─── EXERCISE DATA

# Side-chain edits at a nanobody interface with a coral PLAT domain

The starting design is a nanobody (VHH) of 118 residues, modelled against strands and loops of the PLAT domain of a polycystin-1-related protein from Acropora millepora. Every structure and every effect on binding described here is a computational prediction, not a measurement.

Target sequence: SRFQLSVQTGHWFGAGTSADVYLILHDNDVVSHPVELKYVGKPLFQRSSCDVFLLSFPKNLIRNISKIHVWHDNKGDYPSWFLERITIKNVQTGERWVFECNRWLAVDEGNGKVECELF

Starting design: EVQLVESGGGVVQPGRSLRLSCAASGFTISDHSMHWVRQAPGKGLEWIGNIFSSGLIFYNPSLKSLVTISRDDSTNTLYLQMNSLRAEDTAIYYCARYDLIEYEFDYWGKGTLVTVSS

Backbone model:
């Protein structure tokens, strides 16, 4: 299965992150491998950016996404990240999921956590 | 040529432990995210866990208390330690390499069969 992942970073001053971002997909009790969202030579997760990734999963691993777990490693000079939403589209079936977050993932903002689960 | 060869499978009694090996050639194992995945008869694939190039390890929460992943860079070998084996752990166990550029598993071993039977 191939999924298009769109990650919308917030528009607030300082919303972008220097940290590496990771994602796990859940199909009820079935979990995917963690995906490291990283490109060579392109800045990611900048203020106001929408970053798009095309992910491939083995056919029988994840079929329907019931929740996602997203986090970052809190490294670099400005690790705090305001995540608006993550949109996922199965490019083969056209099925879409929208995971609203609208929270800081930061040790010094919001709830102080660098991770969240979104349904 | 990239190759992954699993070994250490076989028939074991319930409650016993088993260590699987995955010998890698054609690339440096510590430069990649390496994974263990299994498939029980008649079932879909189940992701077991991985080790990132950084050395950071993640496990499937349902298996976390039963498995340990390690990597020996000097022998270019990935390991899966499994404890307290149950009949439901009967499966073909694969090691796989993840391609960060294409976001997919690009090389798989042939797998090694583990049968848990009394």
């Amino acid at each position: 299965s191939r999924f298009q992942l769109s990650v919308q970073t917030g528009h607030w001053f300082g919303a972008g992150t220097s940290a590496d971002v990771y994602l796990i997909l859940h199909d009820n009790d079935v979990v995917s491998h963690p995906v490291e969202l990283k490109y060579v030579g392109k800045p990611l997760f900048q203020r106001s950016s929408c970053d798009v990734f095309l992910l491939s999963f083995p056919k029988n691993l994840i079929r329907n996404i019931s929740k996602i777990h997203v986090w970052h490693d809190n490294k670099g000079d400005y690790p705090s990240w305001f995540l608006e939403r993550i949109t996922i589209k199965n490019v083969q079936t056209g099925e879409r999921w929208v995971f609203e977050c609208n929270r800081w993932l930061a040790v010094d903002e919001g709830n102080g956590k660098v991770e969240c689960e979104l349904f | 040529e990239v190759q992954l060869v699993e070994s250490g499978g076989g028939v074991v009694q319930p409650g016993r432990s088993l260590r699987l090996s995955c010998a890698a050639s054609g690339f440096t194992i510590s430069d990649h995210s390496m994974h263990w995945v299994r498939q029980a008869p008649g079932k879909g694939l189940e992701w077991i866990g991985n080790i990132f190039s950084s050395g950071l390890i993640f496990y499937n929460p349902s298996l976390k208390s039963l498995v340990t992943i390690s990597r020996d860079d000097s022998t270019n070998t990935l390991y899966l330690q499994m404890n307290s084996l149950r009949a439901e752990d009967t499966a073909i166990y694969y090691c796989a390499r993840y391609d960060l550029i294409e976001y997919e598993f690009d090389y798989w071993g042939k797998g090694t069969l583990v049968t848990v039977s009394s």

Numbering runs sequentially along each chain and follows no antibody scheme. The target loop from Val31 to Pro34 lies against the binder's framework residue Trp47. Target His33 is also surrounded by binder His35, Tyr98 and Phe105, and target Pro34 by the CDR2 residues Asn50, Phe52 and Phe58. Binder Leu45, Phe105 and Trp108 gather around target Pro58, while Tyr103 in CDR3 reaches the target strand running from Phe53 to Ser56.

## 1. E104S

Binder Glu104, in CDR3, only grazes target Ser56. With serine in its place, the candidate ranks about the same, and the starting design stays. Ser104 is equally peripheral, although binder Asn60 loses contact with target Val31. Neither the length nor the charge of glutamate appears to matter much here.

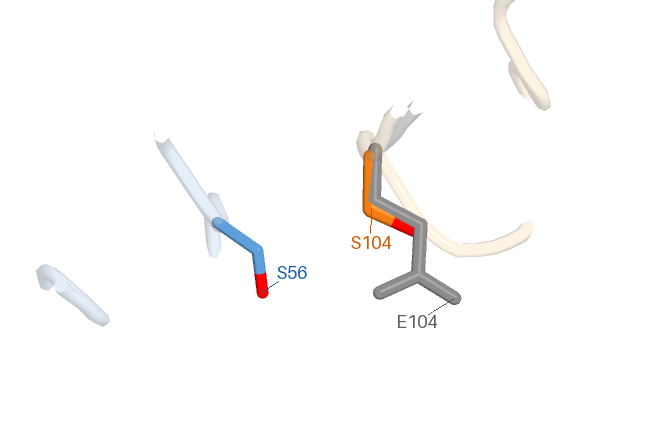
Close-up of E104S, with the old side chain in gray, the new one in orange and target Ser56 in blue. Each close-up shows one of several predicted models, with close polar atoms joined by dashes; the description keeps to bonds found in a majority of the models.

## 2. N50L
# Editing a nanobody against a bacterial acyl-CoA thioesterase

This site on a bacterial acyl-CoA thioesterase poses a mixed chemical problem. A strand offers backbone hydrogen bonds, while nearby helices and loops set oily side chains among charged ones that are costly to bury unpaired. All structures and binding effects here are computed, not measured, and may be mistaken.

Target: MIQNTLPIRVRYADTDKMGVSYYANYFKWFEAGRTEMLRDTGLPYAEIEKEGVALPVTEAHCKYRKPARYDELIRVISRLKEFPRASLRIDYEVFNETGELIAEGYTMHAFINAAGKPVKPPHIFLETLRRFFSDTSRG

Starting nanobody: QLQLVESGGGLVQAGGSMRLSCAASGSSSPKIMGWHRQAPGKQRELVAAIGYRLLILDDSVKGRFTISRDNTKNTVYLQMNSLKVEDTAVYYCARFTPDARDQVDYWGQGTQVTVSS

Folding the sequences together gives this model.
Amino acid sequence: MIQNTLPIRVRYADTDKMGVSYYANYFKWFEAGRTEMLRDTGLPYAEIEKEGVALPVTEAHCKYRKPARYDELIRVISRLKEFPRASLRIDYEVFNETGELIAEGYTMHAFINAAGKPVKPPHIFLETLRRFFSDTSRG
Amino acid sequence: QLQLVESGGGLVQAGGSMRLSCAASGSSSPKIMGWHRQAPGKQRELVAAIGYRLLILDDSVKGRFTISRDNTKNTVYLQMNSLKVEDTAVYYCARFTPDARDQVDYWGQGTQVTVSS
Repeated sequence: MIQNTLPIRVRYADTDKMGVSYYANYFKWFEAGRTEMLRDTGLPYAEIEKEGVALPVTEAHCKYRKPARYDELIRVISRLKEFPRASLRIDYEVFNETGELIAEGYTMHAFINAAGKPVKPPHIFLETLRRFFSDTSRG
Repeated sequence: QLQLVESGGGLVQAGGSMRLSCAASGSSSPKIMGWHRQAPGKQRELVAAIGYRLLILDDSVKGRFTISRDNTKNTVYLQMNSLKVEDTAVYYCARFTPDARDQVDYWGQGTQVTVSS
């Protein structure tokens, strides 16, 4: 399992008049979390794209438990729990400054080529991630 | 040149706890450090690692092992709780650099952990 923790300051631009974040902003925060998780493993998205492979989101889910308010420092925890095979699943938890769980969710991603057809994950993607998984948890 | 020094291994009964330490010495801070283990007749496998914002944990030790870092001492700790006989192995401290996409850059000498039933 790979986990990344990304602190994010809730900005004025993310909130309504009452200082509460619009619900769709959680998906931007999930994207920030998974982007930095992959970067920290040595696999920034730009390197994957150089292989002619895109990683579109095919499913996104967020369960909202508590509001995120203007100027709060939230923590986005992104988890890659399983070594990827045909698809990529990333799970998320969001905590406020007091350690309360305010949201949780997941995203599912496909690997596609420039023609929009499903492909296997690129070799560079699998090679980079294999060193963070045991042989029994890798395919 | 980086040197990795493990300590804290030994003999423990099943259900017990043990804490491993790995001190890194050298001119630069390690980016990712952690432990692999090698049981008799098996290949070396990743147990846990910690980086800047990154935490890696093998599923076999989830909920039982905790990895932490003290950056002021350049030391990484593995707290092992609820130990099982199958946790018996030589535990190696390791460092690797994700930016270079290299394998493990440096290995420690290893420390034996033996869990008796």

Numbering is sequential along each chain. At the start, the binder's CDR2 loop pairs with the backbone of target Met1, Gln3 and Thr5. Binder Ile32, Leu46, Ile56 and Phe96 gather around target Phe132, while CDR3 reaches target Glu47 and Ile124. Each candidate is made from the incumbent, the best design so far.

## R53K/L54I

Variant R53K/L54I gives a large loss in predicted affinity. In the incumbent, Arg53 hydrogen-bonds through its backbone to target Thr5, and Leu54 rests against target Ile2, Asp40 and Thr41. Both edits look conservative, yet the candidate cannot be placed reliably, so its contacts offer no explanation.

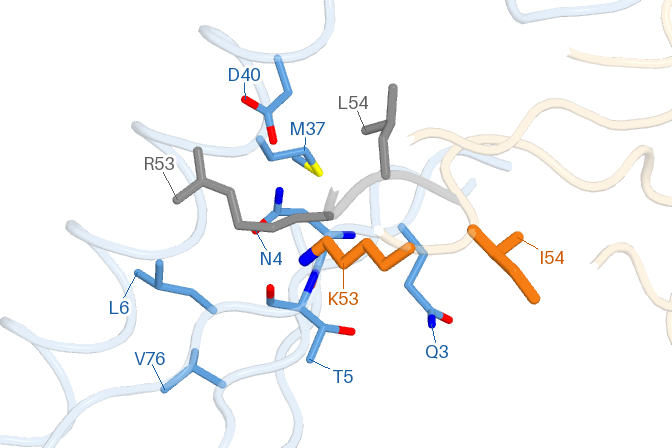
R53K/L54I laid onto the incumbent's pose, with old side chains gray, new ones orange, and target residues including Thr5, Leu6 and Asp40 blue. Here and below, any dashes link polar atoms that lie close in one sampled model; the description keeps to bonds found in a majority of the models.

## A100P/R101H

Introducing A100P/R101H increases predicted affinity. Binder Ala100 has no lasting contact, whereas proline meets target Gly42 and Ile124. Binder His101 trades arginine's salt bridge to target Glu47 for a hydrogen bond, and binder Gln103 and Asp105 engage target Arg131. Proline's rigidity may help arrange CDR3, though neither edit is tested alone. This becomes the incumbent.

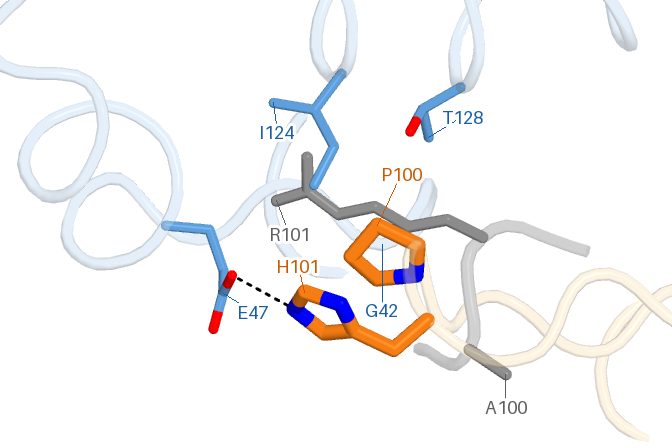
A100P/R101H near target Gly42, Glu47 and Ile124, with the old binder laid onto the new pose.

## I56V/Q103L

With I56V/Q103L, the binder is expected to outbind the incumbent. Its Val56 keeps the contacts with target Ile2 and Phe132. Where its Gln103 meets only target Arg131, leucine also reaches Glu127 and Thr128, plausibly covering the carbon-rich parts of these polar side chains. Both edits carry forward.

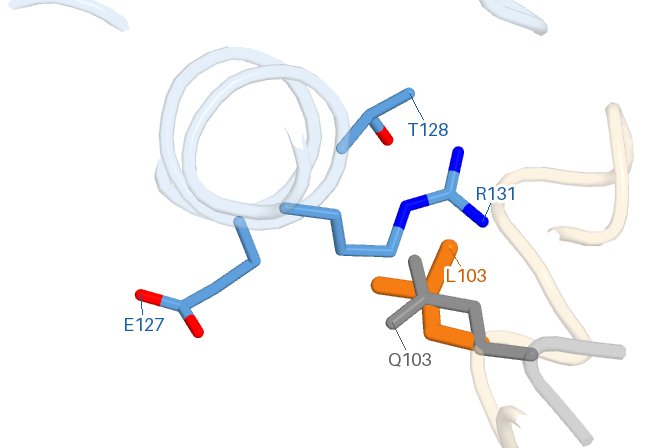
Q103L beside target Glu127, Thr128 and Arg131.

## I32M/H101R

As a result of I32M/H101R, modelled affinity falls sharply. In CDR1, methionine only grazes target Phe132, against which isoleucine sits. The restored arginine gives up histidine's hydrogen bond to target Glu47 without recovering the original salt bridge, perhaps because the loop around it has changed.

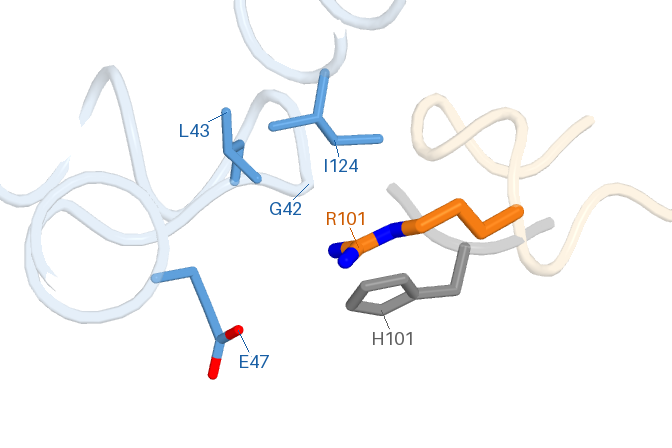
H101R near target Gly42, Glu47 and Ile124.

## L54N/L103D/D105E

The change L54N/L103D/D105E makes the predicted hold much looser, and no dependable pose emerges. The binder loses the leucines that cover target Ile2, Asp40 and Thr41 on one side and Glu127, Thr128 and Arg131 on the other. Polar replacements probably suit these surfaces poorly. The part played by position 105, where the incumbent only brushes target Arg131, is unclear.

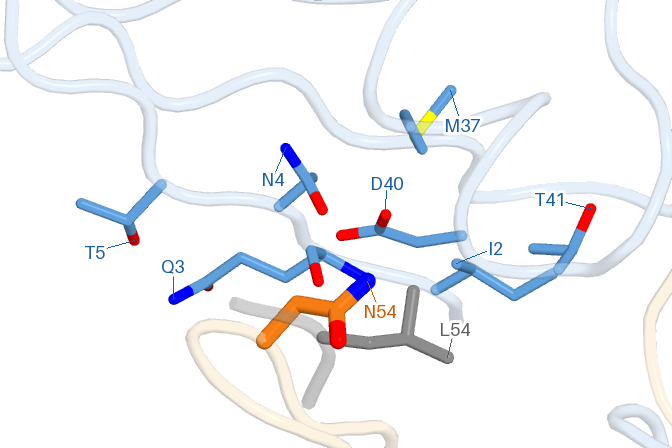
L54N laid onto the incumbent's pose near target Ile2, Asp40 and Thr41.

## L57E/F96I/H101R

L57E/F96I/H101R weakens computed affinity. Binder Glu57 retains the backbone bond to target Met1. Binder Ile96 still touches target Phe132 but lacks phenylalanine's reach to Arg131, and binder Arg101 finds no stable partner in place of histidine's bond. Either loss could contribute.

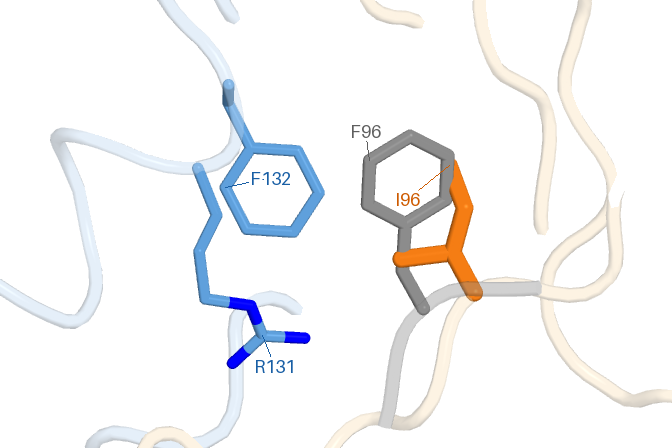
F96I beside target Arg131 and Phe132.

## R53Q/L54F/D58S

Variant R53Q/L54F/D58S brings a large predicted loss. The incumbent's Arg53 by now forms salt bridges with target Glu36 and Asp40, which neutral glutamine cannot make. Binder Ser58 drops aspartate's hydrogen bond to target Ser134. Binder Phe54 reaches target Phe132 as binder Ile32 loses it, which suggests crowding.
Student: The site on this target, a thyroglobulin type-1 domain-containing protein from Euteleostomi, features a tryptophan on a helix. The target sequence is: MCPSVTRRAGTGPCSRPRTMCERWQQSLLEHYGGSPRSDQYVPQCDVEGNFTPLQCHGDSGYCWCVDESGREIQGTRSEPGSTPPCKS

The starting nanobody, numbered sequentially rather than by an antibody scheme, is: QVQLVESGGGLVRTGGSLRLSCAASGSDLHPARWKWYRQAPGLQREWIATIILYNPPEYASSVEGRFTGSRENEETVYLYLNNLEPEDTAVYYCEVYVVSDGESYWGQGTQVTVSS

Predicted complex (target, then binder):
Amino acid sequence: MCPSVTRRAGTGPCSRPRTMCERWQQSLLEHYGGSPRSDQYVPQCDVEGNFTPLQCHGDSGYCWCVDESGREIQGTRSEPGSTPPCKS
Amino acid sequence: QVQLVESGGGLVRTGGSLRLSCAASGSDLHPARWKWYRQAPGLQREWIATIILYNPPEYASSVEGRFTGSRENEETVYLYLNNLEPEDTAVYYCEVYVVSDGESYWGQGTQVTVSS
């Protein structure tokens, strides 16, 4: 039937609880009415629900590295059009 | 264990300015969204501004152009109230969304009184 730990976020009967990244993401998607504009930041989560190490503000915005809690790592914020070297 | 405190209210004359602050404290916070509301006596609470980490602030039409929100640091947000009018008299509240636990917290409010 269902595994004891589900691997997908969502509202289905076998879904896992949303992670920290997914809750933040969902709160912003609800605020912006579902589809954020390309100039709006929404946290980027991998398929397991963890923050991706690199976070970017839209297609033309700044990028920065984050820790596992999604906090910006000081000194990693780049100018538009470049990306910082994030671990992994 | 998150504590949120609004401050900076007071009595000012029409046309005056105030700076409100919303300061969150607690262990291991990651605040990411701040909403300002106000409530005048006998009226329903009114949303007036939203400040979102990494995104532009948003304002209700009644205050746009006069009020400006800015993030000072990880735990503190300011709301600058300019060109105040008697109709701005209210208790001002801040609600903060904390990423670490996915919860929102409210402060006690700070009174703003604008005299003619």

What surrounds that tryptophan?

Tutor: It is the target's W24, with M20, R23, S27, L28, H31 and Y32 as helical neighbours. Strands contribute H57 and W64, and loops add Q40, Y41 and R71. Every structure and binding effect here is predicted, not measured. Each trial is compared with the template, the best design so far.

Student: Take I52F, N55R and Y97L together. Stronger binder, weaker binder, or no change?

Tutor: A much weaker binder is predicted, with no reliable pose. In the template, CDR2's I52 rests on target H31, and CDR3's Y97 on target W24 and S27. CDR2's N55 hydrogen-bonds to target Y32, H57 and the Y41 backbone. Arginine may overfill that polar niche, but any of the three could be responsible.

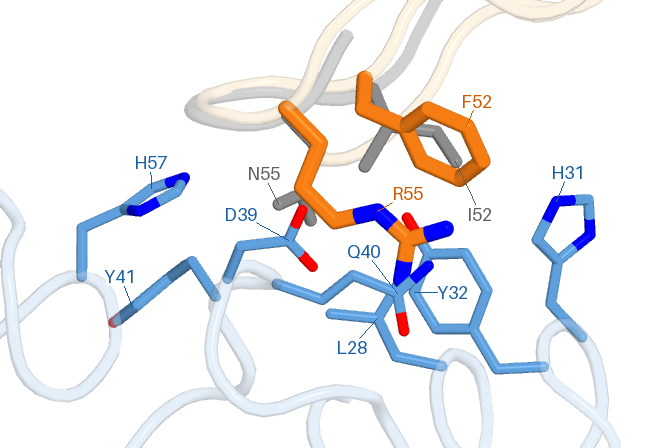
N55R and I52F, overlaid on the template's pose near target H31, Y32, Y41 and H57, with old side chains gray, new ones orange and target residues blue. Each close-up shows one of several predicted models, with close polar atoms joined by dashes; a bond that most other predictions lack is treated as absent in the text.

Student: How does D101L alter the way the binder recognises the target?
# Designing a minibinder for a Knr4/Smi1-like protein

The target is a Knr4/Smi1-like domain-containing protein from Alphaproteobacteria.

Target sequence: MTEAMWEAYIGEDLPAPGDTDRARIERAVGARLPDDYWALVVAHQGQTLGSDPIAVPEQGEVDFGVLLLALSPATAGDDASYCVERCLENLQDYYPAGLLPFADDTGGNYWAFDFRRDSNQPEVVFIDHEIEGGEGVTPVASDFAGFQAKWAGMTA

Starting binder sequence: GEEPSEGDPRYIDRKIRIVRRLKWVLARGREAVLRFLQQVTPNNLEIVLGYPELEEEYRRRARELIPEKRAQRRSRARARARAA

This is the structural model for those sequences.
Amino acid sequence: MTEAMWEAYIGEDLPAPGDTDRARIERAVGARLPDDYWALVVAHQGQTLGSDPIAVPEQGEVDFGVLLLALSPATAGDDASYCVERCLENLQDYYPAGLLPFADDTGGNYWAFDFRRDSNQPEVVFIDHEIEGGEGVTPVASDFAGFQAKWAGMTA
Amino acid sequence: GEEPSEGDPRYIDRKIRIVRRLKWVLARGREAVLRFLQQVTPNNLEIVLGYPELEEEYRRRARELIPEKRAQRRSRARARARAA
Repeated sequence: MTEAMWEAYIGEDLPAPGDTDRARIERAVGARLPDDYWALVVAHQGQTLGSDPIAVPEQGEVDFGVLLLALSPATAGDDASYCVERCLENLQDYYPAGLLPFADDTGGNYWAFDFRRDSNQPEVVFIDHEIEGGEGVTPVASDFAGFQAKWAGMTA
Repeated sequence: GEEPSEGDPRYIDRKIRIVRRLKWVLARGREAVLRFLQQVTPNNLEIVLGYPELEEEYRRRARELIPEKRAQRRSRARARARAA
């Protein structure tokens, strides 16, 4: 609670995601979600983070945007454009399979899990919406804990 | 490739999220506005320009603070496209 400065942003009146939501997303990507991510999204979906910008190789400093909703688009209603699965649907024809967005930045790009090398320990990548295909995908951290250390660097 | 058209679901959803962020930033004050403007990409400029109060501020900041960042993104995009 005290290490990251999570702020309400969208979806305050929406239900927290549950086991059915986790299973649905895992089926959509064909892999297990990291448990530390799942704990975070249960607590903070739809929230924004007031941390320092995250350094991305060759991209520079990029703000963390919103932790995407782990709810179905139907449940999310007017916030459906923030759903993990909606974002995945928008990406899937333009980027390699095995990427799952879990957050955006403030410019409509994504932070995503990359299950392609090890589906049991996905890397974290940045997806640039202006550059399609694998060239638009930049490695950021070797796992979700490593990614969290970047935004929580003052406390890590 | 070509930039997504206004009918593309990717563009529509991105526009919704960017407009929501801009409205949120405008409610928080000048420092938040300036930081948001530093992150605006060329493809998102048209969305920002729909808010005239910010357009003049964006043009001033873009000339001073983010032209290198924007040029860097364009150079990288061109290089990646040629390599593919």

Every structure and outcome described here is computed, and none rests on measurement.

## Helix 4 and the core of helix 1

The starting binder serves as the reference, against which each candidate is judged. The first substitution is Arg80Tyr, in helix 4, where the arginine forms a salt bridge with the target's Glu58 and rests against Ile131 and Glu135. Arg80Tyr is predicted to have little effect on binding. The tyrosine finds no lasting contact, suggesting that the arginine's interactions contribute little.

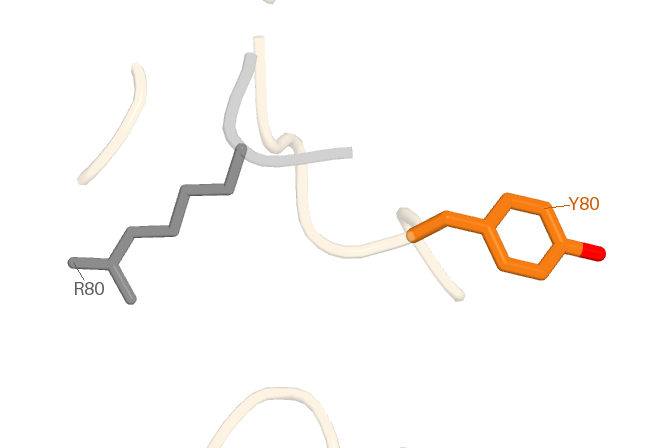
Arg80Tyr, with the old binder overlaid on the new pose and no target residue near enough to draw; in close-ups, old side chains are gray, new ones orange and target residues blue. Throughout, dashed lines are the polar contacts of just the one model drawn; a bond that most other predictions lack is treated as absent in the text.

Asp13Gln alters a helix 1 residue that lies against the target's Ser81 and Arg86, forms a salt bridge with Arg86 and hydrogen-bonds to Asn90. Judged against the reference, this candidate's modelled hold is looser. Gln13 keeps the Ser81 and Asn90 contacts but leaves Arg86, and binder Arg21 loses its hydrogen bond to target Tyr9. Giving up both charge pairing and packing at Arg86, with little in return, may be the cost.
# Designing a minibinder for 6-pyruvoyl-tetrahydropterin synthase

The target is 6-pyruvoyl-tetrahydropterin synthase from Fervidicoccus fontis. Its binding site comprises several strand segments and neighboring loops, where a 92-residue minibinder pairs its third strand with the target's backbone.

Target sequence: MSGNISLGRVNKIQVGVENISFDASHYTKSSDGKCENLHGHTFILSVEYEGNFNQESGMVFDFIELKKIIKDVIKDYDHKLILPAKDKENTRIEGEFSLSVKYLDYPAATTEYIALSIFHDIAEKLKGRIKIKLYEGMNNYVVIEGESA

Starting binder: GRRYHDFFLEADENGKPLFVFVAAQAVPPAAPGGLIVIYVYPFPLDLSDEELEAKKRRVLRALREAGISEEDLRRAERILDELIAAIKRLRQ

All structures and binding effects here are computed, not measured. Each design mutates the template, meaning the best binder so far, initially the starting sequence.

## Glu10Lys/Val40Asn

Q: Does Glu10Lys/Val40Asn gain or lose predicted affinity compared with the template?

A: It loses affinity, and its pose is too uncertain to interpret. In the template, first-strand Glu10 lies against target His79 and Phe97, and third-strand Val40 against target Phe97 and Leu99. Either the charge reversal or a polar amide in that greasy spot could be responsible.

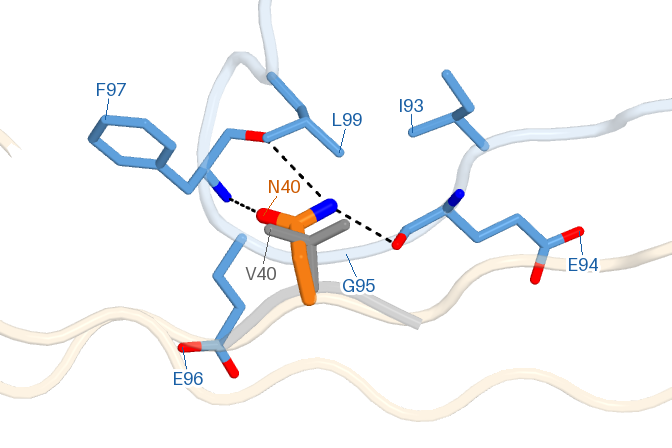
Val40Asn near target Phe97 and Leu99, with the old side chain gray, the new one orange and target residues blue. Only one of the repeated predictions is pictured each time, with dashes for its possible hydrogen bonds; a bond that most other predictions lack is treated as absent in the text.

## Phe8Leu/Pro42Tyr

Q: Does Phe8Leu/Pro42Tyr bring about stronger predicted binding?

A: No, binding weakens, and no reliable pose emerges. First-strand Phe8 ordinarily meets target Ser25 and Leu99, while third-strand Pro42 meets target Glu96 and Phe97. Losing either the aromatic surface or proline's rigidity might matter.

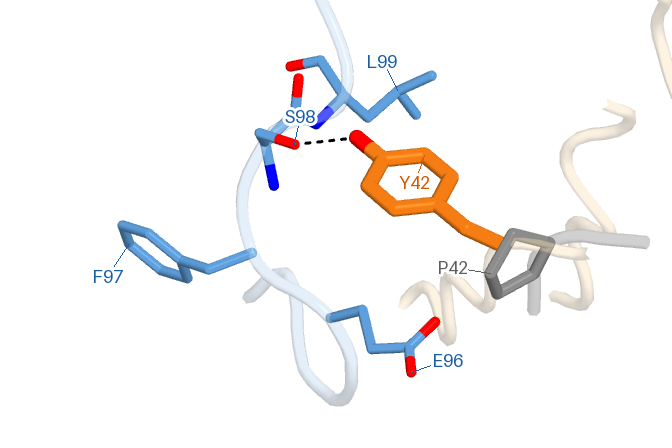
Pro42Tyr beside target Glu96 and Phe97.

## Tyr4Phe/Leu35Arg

──────

_TASK BRIEF_.
Please filter the entries above down to the lines holding "bacterial" and copy them.

_SOLUTION_.
# Editing a nanobody against a bacterial acyl-CoA thioesterase
This site on a bacterial acyl-CoA thioesterase poses a mixed chemical problem. A strand offers backbone hydrogen bonds, while nearby helices and loops set oily side chains among charged ones that are costly to bury unpaired. All structures and binding effects here are computed, not measured, and may be mistaken.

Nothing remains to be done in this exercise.